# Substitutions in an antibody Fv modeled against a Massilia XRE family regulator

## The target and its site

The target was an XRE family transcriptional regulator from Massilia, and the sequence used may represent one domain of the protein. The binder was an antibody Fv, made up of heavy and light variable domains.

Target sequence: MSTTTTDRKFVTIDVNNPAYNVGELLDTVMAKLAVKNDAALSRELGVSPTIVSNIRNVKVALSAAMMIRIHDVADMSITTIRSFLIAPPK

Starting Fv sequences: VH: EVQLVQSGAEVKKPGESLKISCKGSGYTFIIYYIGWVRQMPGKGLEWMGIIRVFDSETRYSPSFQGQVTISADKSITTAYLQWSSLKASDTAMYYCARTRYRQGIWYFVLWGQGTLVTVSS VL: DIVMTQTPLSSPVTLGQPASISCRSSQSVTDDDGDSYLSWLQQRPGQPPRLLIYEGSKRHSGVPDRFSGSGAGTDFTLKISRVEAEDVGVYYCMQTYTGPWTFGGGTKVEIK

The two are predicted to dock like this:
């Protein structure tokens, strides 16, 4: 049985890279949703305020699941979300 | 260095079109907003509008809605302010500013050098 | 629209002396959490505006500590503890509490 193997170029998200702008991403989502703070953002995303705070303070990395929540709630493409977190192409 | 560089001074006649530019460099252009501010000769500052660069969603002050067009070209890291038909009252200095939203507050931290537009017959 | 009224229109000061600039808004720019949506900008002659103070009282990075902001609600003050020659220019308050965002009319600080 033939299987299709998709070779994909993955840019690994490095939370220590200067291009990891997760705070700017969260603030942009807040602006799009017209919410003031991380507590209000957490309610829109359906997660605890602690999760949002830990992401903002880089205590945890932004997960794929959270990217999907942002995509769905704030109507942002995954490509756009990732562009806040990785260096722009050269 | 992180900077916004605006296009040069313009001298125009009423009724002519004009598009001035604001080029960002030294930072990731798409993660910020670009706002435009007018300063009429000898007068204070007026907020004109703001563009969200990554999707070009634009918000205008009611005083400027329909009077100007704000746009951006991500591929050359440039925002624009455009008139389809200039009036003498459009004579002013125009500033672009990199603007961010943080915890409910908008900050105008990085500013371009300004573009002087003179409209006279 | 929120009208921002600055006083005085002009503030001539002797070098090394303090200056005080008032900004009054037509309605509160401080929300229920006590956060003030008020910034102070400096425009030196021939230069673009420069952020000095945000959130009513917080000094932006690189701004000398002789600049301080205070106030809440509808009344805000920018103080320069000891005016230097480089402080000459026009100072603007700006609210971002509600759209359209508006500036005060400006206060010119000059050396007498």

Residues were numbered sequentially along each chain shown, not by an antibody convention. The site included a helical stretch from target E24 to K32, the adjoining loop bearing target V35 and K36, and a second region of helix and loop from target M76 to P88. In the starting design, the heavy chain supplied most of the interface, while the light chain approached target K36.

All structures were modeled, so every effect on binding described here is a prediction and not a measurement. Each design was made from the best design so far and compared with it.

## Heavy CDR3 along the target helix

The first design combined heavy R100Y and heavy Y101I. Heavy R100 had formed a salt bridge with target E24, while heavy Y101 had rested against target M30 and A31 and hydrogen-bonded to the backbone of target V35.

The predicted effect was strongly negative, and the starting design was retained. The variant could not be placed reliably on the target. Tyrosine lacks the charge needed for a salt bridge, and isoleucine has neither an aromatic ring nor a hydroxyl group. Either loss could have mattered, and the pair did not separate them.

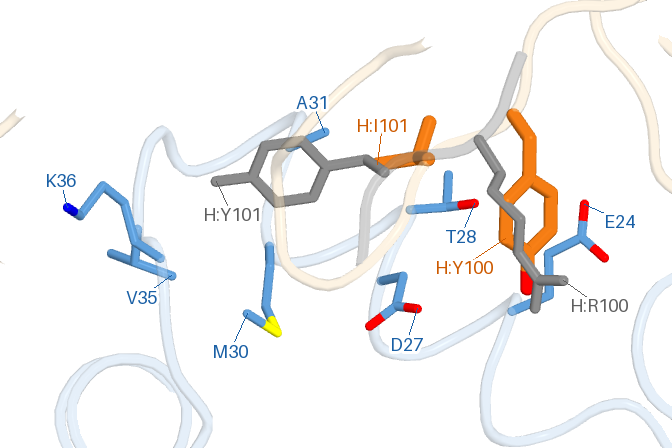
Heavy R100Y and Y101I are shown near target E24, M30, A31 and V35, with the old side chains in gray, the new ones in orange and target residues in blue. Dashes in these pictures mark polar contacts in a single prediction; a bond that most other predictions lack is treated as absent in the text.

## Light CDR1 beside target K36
● ● ●
Task goal
What is the number of lines in these entries that hold "Massilia"? Reply with the figure alone.

Answer to this exercise
2